If this is defined, then all other commandline arguments
will be ignored.
--sam_filename SAM_FILENAME
Full filepath to SAM alignment file. Must be queryname
sorted and must have header.
--ref REF Name of reference contig. Must be one of references in
SAM file.
--out_dir OUT_DIR Output directory in which the pipeline will write all
its results and intermediate files (default: ./)
--map_qual_cutoff MAP_QUAL_CUTOFF
Mapping quality threshold below which alignments are
ignored. (default: 20)
--read_qual_cutoff READ_QUAL_CUTOFF
Read quality threshold below which bases are converted
to Ns. (default: 20)
--max_prop_n MAX_PROP_N
Maximum fraction of Ns allowed in single-end reads or
merged paired reads below which the read is ignored.
(default: 0.1)
--window_size WINDOW_SIZE
Window size in nucleotides. (default: 300)

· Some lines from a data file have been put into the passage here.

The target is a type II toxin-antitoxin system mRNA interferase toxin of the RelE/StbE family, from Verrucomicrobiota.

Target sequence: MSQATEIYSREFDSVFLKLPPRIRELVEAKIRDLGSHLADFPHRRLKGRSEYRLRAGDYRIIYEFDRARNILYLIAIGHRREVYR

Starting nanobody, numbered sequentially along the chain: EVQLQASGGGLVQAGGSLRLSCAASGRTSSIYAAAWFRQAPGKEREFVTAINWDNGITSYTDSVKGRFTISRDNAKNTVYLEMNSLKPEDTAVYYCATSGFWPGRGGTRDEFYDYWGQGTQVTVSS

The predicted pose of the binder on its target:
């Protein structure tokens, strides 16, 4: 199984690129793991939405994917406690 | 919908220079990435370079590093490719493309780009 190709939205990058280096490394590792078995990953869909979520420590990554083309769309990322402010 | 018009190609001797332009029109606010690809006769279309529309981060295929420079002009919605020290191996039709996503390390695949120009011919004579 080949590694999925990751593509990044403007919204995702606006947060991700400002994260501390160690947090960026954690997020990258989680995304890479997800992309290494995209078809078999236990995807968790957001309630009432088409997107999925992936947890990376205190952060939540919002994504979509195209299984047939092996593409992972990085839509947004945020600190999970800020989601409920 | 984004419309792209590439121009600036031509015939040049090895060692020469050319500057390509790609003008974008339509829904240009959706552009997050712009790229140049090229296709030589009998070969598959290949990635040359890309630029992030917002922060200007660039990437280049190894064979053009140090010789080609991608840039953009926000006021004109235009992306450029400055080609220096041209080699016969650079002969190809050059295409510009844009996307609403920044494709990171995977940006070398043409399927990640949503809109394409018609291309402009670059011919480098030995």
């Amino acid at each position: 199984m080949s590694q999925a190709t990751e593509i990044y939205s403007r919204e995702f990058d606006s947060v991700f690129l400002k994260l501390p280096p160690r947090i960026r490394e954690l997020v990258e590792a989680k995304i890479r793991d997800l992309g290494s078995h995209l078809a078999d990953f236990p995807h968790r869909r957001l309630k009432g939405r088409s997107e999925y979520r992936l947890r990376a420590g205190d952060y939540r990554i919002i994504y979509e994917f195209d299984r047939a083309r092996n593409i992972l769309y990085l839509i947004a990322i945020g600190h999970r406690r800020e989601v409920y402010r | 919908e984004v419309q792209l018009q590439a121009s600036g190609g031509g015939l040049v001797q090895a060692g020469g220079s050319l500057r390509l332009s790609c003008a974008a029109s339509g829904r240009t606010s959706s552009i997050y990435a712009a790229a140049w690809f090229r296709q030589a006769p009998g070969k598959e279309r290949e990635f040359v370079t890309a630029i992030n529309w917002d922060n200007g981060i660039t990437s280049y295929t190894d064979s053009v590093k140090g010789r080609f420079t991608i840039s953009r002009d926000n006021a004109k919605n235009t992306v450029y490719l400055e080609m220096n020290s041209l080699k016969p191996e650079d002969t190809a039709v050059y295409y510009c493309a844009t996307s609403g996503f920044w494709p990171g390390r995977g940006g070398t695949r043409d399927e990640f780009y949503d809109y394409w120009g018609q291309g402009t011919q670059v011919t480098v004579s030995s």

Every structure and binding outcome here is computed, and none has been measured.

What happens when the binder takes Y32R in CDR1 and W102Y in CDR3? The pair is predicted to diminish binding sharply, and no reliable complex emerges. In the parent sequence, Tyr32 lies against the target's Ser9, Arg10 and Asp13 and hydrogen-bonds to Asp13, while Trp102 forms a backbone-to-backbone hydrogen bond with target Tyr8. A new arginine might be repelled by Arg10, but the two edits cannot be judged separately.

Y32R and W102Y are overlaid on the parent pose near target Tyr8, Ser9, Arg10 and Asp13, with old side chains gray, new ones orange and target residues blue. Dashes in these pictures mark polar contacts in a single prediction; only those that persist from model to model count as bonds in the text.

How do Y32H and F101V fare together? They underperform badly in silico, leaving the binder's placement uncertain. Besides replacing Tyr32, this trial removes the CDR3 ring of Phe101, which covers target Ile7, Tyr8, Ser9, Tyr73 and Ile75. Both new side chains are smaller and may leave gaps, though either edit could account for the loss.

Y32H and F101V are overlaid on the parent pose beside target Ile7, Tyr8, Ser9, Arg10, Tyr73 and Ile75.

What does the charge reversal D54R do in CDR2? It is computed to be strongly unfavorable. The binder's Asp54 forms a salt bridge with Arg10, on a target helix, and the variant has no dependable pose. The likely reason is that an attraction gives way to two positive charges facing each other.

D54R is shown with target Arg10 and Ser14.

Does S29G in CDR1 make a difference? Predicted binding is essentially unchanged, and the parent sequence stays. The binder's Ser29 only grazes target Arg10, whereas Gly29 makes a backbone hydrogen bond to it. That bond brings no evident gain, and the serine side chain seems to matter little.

--window_slide WINDOW_SLIDE
Number of bases to slide each window by. (default: 30)
--window_breadth_cutoff WINDOW_BREADTH_CUTOFF
fraction of window that a single-end or merged paired
read must cover with non-gap and non-N nucleotides.
Below this threshold, the read is omitted from the
window. (default: 0.8)
--window_depth_cutoff WINDOW_DEPTH_CUTOFF
Minimum number of reads within a valid window.
(default: 50)
--start_nucpos START_NUCPOS
1-based start nucleotide position in the reference
contig. The first window will start at this position.
Default: 1 (default: 1)
--end_nucpos END_NUCPOS
1-based end nucleotide position in the reference
contig. The last window will start at or before this
position. If 0, then automatically set to last
position in the reference contig. (default: 0)

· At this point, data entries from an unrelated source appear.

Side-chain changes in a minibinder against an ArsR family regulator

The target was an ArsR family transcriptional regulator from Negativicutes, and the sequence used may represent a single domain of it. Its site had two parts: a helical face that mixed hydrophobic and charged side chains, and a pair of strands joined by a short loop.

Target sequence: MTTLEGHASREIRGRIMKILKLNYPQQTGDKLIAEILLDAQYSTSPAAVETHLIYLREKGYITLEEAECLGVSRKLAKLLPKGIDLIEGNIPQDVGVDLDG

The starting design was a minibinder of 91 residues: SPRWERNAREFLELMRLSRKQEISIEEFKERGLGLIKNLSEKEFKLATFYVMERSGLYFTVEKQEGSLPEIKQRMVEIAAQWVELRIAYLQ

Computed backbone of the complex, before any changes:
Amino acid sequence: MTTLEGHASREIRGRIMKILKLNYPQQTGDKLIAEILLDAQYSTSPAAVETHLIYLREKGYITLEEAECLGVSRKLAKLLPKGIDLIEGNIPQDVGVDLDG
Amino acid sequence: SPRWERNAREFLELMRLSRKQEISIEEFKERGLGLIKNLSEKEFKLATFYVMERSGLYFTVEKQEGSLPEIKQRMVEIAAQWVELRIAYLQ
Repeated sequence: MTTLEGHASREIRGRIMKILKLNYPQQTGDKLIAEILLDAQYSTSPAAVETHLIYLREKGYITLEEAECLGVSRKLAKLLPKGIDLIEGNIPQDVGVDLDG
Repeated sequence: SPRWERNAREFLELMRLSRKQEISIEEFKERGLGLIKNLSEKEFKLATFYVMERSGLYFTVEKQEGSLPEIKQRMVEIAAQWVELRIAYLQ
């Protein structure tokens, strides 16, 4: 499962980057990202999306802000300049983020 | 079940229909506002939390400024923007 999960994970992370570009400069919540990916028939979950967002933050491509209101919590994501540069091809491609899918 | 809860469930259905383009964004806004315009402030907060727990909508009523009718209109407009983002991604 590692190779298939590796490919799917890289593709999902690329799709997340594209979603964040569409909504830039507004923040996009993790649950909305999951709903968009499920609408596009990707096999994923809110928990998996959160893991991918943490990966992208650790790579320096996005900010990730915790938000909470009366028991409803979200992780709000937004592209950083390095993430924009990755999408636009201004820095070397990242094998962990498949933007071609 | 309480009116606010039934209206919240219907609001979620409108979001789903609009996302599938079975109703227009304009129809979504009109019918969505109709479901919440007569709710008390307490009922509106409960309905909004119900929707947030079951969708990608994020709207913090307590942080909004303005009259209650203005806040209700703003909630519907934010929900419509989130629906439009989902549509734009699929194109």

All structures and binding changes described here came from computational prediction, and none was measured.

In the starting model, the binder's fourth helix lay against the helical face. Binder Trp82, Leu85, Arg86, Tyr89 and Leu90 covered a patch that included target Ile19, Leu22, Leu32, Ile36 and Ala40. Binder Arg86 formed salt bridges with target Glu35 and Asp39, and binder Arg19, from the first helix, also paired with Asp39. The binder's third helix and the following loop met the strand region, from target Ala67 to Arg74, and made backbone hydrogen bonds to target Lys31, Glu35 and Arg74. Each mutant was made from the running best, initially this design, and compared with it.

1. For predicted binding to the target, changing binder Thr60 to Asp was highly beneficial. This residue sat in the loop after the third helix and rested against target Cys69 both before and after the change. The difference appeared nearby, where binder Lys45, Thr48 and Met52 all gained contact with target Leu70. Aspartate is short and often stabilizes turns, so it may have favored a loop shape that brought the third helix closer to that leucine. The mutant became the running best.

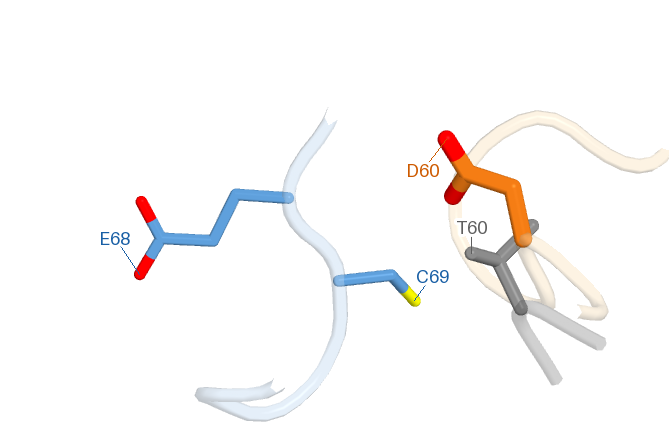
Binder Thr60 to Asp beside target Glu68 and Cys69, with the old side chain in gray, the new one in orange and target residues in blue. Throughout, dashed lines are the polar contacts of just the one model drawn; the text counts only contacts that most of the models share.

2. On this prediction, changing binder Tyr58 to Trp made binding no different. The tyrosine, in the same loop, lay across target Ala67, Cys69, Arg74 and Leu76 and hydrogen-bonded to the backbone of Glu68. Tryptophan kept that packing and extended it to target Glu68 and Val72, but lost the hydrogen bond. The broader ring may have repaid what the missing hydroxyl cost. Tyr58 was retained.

--insert Whether to keep insertions with respect to the
reference. (default: False)
--mask_stop_codon Whether to mask stop codons with NNN. Automatically
set to True when mode is DNDS (default: False)
--threads_per_window THREADS_PER_WINDOW
threads allotted per window. (default: 1)
--concurrent_windows CONCURRENT_WINDOWS
Max number of windows to process concurrently. Ignored
when --mpi is defined. (default: 1)
--output_csv_filename OUTPUT_CSV_FILENAME
In DNDS mode, the full filepath of final comma-
separated values file containing selection information
for each codon site in the reference from averaged
over overlapping windows. In GTR_RATE mode, the full
filepath of final comma-separated values file
containing window-specific general time reversible
nucleotide substitution rates. (default:
umberjack.out.csv)
--hyphy_exe HYPHY_EXE
full filepath of HYPHYMP executable. Default: taken
from PATH (default: HYPHYMP)
--hyphy_basedir HYPHY_BASEDIR
full filepath of HyPhy base directory containing
template batch files. (default:
/usr/local/lib/hyphy/TemplateBatchFiles/)
--fastree_exe FASTREE_EXE
full filepath of FastTreeMP or FastTree executable.
Default: taken from PATH (default: FastTree)
--mode {DNDS,GTR_RATE}
DNDS: Execute dN/dS analysis for positive
(diversifying selection in codon alignment. GTR_RATE:
Profile nucleotide substitution rate biases under
generalized non-reversible (6-parameter) model.
(default: DNDS)
--mpi Runs in MPI mode with multiple processes on multiple
nodes. If python module mpi4py is not installed, then
runs multiple processes on single node. (default:
False)
--debug Whether to keep all intermediate files, generate full
genome multiple sequence alignment, set debug
logging.Overrides the logging level configured in
logging.conf. (default: False)
You may configure logging via the config file in logging.conf.
This config file follows typical python config file syntax.
If you specify "--debug" in the Umberjack parameters, it will set logging to DEBUG level and override your logging.conf file.